- _What you need to do_: The task calls for the lines below from the line with "HC K53R near" to the line with "HC R31Y, overlaid", both ends included, copied exactly, without any pictures.

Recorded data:

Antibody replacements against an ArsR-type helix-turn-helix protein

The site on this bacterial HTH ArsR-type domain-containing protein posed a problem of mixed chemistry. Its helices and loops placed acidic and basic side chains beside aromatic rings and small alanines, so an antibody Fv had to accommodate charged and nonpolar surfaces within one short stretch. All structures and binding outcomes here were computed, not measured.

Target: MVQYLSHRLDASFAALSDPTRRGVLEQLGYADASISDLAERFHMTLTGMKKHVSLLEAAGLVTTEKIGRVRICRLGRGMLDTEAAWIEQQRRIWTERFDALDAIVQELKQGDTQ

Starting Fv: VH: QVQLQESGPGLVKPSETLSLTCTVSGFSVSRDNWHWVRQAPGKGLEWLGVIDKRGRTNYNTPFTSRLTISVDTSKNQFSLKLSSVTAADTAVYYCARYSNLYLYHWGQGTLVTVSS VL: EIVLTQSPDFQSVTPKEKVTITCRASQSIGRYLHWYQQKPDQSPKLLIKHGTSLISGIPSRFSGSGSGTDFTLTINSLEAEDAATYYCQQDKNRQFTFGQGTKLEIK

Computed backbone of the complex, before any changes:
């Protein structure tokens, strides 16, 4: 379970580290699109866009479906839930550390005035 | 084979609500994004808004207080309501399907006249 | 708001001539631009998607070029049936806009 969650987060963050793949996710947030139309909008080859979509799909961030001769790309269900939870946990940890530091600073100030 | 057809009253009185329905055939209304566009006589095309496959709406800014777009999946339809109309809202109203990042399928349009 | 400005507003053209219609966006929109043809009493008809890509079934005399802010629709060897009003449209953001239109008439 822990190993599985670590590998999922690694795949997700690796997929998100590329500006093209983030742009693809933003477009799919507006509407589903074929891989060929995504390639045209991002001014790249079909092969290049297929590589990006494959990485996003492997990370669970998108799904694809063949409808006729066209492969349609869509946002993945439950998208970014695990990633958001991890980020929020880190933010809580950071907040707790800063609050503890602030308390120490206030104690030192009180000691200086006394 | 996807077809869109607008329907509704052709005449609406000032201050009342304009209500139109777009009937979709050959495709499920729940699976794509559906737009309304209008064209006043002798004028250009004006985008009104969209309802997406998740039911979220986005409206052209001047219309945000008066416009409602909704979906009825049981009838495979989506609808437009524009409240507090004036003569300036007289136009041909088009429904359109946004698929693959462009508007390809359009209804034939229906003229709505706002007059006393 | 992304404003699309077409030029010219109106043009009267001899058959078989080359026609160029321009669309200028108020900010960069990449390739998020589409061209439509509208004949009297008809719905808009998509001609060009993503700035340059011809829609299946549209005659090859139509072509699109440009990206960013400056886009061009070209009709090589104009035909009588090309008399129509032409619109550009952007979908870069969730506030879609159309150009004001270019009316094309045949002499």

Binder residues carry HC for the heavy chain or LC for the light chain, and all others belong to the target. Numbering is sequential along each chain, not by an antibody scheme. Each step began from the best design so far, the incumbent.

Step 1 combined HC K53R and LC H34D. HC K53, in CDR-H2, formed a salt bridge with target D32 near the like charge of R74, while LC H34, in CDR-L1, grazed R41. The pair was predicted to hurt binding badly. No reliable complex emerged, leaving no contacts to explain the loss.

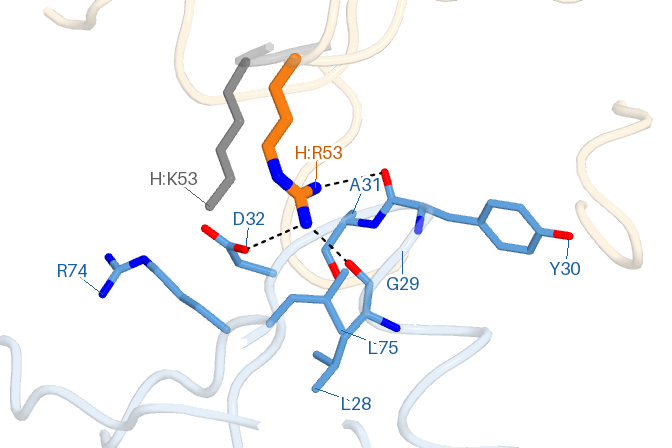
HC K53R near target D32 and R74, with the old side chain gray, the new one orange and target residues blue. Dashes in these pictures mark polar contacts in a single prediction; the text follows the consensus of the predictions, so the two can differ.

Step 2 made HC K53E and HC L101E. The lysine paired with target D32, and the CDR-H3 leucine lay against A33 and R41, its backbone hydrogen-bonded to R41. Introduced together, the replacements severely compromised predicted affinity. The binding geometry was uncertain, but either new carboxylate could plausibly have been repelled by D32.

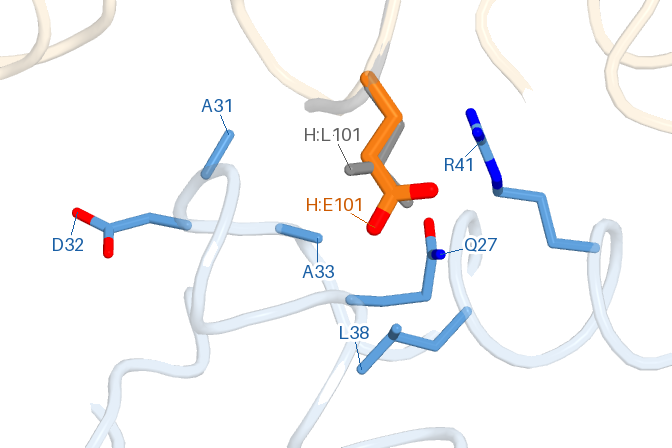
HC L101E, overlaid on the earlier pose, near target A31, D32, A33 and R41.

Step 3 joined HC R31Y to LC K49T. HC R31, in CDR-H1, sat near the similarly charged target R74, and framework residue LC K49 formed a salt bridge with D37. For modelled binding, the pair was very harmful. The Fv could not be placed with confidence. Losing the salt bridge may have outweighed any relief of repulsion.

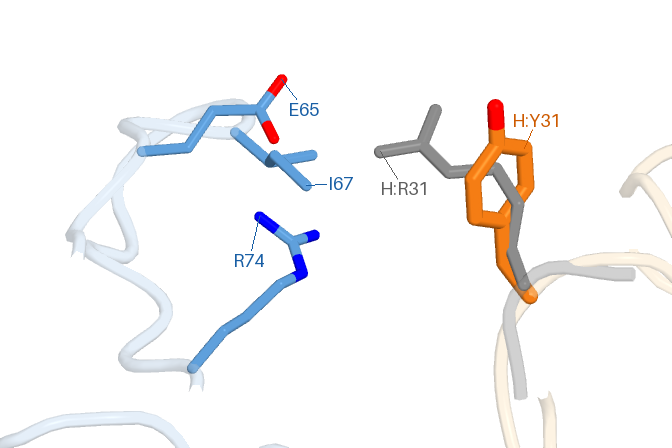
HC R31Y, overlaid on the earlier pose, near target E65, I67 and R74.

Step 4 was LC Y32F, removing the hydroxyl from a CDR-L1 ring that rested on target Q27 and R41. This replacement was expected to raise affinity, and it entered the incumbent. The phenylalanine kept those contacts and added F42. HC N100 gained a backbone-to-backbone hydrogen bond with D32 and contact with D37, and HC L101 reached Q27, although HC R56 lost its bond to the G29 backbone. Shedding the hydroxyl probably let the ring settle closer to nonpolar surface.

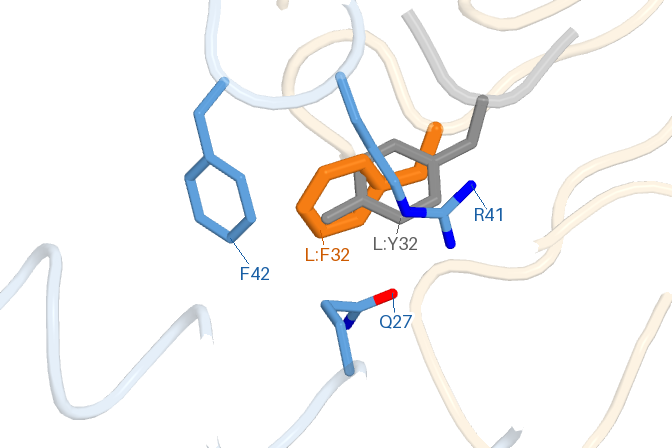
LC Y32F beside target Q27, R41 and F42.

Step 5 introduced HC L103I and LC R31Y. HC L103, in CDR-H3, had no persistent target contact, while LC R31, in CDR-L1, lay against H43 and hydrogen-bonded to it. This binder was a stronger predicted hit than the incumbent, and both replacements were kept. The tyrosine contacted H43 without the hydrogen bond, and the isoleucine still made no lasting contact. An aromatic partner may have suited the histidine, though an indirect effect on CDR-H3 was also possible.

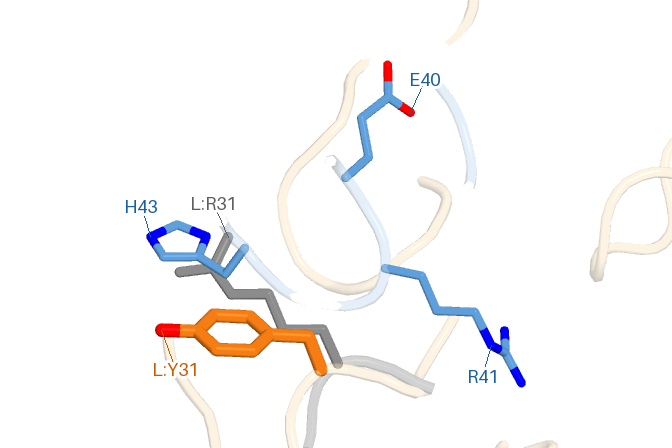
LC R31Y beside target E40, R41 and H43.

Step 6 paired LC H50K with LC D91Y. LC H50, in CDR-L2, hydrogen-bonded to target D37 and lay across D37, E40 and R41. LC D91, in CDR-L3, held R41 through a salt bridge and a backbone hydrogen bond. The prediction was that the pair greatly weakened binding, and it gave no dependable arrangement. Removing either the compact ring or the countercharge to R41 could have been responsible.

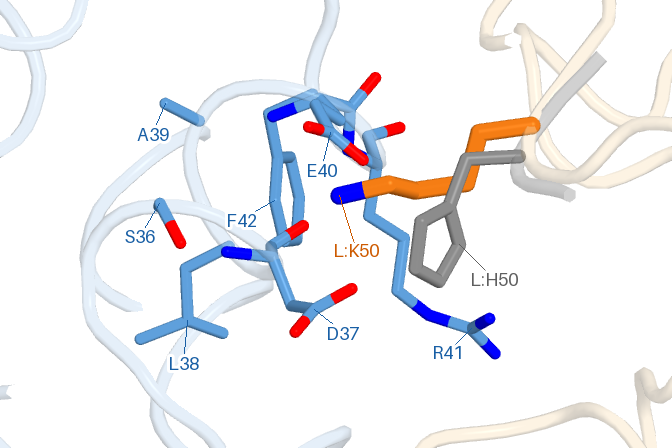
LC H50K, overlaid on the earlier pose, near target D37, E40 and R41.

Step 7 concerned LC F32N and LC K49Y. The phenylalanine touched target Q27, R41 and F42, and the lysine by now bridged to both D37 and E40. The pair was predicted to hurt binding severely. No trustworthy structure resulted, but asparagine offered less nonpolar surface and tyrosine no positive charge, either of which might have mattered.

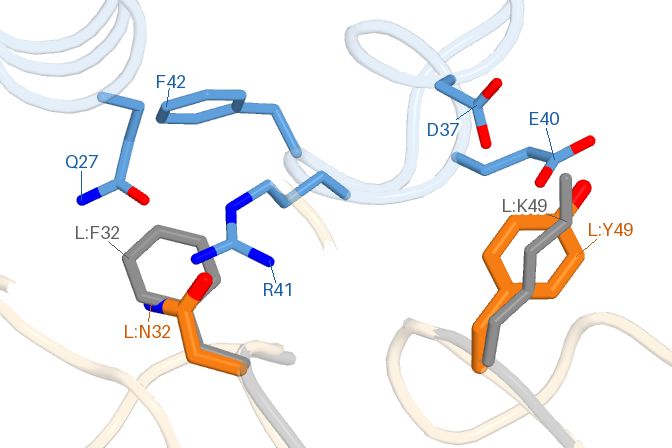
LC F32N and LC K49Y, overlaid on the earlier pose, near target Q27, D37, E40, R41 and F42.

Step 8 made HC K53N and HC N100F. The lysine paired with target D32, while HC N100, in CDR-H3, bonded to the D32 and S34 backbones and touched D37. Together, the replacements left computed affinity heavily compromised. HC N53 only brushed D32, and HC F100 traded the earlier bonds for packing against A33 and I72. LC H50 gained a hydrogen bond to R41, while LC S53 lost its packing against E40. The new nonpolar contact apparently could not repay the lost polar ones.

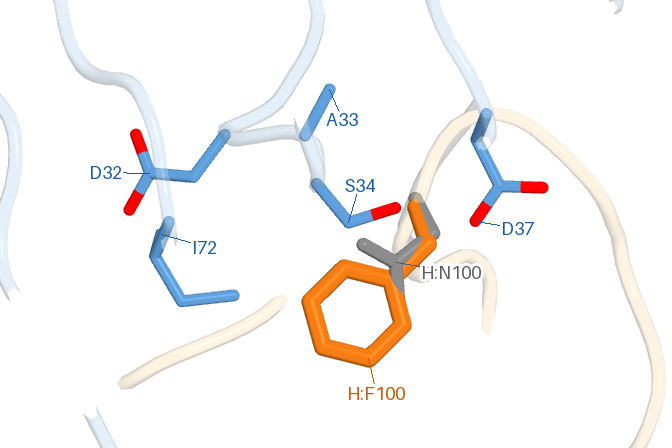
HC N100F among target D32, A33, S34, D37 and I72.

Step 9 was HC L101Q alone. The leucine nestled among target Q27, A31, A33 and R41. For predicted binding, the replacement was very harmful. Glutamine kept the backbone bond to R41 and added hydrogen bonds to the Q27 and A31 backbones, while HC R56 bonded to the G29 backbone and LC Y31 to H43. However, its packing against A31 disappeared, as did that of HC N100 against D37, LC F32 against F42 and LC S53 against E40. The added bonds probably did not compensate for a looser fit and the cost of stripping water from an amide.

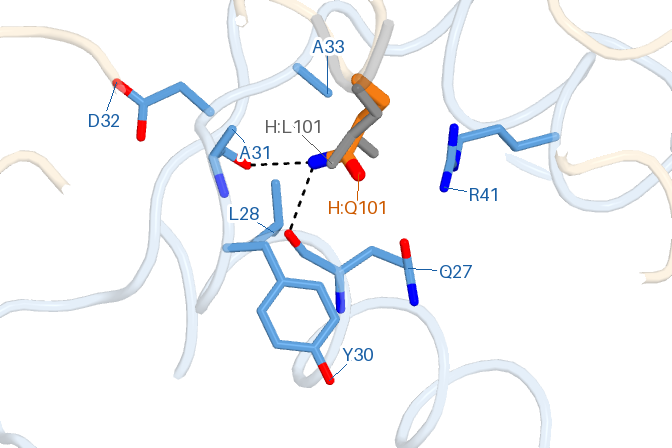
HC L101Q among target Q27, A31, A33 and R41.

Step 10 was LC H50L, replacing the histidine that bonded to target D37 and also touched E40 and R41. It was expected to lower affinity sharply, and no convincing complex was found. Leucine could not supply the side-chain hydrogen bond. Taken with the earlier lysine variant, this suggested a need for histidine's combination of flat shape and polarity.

- _Solution to this exercise_:
HC K53R near target D32 and R74, with the old side chain gray, the new one orange and target residues blue. Dashes in these pictures mark polar contacts in a single prediction; the text follows the consensus of the predictions, so the two can differ.

Step 2 made HC K53E and HC L101E. The lysine paired with target D32, and the CDR-H3 leucine lay against A33 and R41, its backbone hydrogen-bonded to R41. Introduced together, the replacements severely compromised predicted affinity. The binding geometry was uncertain, but either new carboxylate could plausibly have been repelled by D32.

HC L101E, overlaid on the earlier pose, near target A31, D32, A33 and R41.

Step 3 joined HC R31Y to LC K49T. HC R31, in CDR-H1, sat near the similarly charged target R74, and framework residue LC K49 formed a salt bridge with D37. For modelled binding, the pair was very harmful. The Fv could not be placed with confidence. Losing the salt bridge may have outweighed any relief of repulsion.

HC R31Y, overlaid on the earlier pose, near target E65, I67 and R74.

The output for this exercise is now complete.